Another FReeper sent me a piece at the time from a retired UAL pilot who had been fired from both Asiana and KAL for failing their student pilots because they could not really fly their planes. So a word to the wise, if your plane isn’t being flown by round-eyed, white pilots, you are at risk if the pilots are really needed to fly the plane at some point in your trip.
Same thing will happen with car drivers as “autonomous” driving becomes more prevalent.
“Weve dumbed ourselves down.”
We’ll be easy picking for the machines! :)
Don't get me started on medical education!
“Its a shame that Boeing had to go with the flow and let automation replace skill.”
I don’t understand how you came to this.
I’d still rather get to fully automated flights, from takeoff to landing - human pilot errors can’t be debugged and fixed. Neither can deliberate acts of human pilot sabotage or suicide missions.
15K for all that machinery and responsibility.
Sad.
I made about that starting in TV production.
We have a couple of married friends who are quite a bit younger than us. Both of them are in the reserves and both are test pilots for Boeing. My wife said that they ought to come over and fly one of our airplanes sometime. She thought that maybe they would enjoy getting back to the basics. But they said that they wouldn't be comfortable flying our airplanes because they both started flying after joining the military and had never flown non-computerized aircraft. At first we thought that they were joking, because our planes are extremely easy to fly and we are sure that they would have no difficulties with very minimal instruction. But they were actually serious.

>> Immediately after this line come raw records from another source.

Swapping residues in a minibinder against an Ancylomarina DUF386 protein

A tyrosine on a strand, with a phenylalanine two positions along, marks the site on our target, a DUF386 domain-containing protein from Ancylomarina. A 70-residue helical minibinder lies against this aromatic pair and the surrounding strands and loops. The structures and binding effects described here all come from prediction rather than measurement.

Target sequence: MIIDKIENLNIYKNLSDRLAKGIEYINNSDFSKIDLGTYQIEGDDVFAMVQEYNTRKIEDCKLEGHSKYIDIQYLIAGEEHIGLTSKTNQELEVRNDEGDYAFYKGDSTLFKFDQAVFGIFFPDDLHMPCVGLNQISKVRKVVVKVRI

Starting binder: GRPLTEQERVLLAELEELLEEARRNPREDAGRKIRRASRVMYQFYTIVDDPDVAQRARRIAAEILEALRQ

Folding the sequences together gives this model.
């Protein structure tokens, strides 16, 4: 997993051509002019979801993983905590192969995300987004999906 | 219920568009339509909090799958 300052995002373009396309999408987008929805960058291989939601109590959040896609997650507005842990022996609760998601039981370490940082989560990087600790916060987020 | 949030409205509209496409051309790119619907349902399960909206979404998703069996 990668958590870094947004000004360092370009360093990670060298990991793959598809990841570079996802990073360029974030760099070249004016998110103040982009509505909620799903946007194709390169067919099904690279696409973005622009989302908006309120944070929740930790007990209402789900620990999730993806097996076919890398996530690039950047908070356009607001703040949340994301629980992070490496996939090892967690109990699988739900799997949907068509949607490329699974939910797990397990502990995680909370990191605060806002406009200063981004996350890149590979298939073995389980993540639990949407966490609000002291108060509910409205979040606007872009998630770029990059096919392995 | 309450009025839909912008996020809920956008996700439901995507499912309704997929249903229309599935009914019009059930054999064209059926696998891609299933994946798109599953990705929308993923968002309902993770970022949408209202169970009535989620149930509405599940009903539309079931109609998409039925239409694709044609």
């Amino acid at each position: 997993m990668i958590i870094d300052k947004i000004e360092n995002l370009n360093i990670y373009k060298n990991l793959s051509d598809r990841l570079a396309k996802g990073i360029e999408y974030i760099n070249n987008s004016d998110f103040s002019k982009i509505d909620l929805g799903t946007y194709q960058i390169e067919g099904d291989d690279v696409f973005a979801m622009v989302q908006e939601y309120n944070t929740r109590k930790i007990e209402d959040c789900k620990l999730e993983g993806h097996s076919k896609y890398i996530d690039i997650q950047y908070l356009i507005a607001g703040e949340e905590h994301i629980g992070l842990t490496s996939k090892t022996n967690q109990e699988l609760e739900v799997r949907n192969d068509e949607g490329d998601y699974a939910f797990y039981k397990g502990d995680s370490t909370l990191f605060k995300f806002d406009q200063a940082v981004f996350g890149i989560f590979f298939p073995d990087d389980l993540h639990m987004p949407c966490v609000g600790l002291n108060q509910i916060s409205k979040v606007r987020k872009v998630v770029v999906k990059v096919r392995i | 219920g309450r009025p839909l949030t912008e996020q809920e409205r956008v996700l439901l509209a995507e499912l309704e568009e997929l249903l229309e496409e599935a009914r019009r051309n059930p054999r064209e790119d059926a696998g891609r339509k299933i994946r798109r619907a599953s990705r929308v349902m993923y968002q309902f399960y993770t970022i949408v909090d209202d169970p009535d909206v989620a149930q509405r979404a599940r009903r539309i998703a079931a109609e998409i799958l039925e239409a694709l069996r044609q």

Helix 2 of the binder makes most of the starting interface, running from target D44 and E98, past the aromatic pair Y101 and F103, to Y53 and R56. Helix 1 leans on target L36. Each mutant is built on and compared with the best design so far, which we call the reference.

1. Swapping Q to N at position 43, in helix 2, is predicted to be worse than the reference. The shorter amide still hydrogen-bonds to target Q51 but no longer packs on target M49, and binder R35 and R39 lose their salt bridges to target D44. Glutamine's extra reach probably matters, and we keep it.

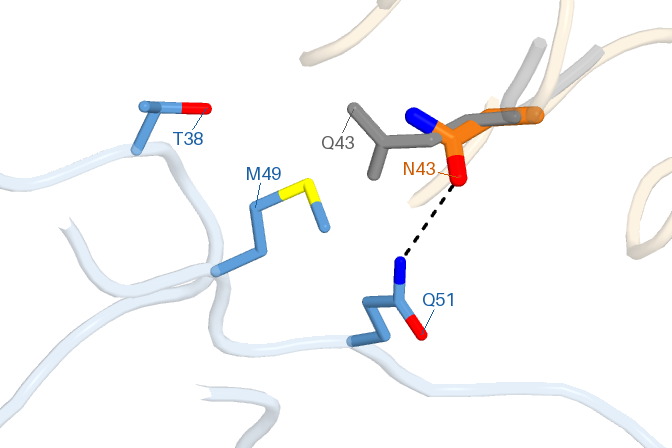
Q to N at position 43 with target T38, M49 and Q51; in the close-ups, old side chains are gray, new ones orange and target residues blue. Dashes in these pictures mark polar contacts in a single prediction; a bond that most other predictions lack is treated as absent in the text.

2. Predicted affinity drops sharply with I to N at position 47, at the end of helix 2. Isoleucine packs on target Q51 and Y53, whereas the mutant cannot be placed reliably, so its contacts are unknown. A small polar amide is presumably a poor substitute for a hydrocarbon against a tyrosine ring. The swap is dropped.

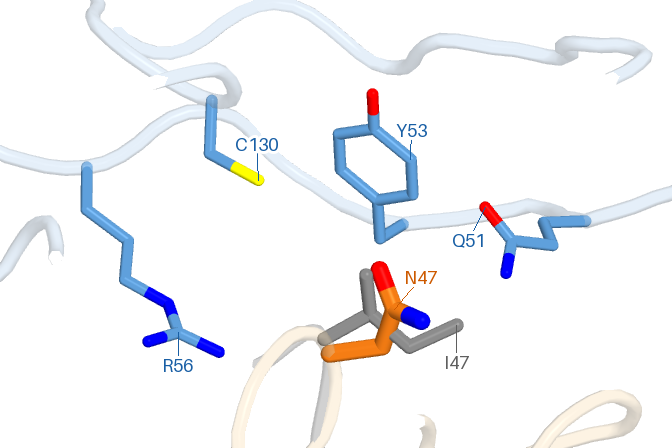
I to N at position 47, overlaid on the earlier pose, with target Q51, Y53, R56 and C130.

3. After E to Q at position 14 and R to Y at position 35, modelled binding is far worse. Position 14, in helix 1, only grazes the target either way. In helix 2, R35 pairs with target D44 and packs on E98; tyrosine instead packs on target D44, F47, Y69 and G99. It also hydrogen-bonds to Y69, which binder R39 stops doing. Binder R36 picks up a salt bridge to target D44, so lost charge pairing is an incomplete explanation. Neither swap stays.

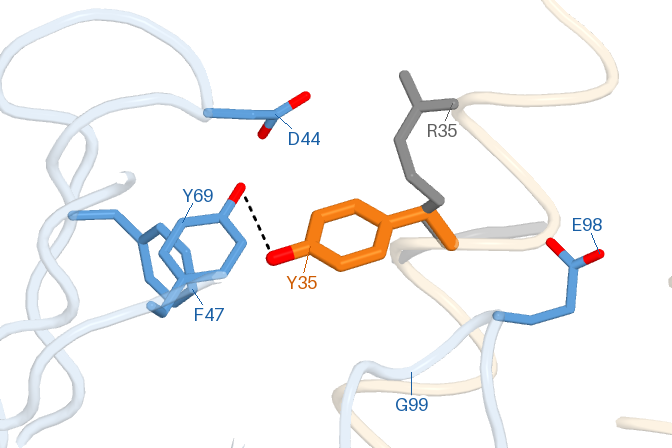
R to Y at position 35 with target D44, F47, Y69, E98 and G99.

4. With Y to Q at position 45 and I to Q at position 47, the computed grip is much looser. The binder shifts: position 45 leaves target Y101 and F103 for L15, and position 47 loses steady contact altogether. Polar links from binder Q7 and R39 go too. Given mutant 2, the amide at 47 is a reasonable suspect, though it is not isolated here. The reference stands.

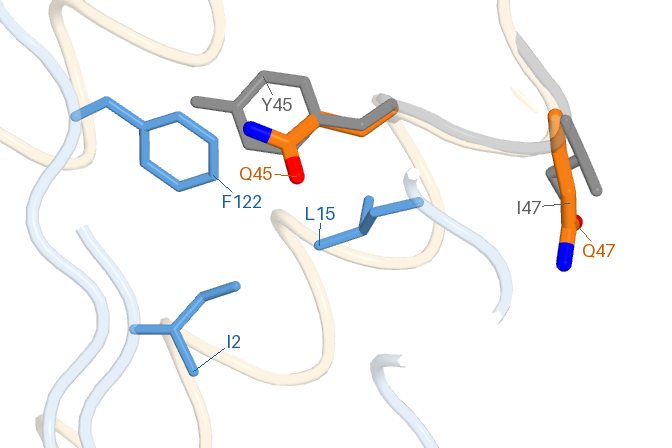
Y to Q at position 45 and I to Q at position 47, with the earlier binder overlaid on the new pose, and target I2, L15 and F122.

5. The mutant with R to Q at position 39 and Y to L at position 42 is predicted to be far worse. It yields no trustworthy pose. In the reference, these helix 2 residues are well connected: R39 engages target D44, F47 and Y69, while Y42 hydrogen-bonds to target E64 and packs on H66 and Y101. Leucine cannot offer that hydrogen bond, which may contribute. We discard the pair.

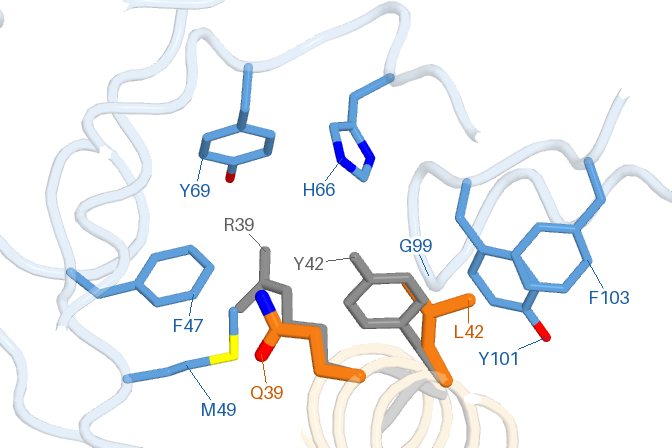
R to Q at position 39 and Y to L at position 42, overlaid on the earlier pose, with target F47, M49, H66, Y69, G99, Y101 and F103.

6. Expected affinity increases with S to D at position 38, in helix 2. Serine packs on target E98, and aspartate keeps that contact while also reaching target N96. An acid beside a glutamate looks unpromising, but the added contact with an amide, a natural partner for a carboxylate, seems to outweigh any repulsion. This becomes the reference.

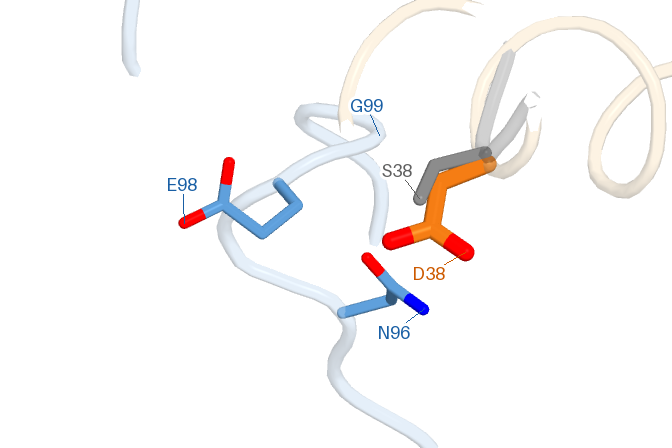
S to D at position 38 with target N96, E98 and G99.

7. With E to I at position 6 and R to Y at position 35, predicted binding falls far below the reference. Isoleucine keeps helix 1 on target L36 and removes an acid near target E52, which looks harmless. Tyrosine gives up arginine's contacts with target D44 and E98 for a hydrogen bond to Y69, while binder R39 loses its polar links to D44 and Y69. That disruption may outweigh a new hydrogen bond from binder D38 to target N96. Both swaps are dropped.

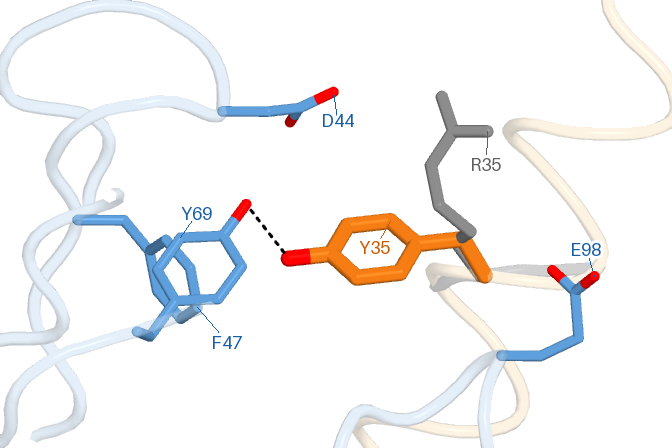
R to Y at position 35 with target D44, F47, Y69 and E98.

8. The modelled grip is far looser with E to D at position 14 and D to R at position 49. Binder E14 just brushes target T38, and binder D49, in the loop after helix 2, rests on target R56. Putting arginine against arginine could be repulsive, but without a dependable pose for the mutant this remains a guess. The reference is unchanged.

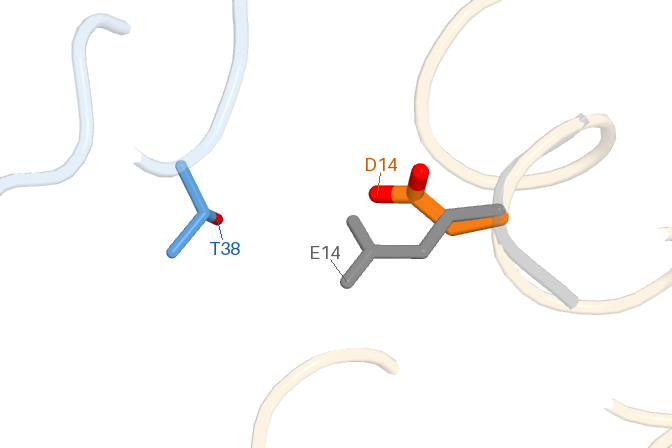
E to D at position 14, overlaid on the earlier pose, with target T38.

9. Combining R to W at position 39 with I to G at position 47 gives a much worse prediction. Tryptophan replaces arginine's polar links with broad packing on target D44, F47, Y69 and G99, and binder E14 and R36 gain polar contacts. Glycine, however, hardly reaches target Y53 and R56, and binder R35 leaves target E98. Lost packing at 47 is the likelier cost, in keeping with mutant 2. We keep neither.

I have always felt that my years of hang gliding in the mountains around here made me much more aware and able to visualize what to expect from the wind and weather. And my years of flying my homemade ultralight which had engine monitoring gauges but no flight instruments at all gave me a better “seat of the pants” feel for a small plane than others who have all been trained to watch their flight instruments closely at all times.
MY favorite book on flying is of course, Stick and Rudder: An Explanation of the Art of Flying by Wolfgang Langewiesche. If you are not a pilot and you want to actually understand how flying an airplane really works then it is the book you should read.
Pilots should be disqualified from certification if they bolo certain simulator tests.
That is what happens at U.S. based carriers. The pilots would get remedial training in a Level D simulator, then fly a re-test in the simulator. They may not be "de-certified", but they would not fly on the aircraft until they successfully fly a re-test in the simulator.
One can only guess what would happen at a "third world airline".
"Task saturation" is a canard imho.
I would have to respectfully disagree, based on personal experience. However, I most of the cases I observed, the pilot was low time, transitioning from the T-38 to the F-4.
The problem is that airline pilots are logging thousands of flight hours without ever flying the aircraft manually. Then, when a compound/complex emergency occurs, they don't know how to respond, especially if a quick response is required.
In the old days, in the Air Force (90’s), a LOT of the Sim time was devoted to various in flight emergencies. I wonder how true that is for current commercial Sim time.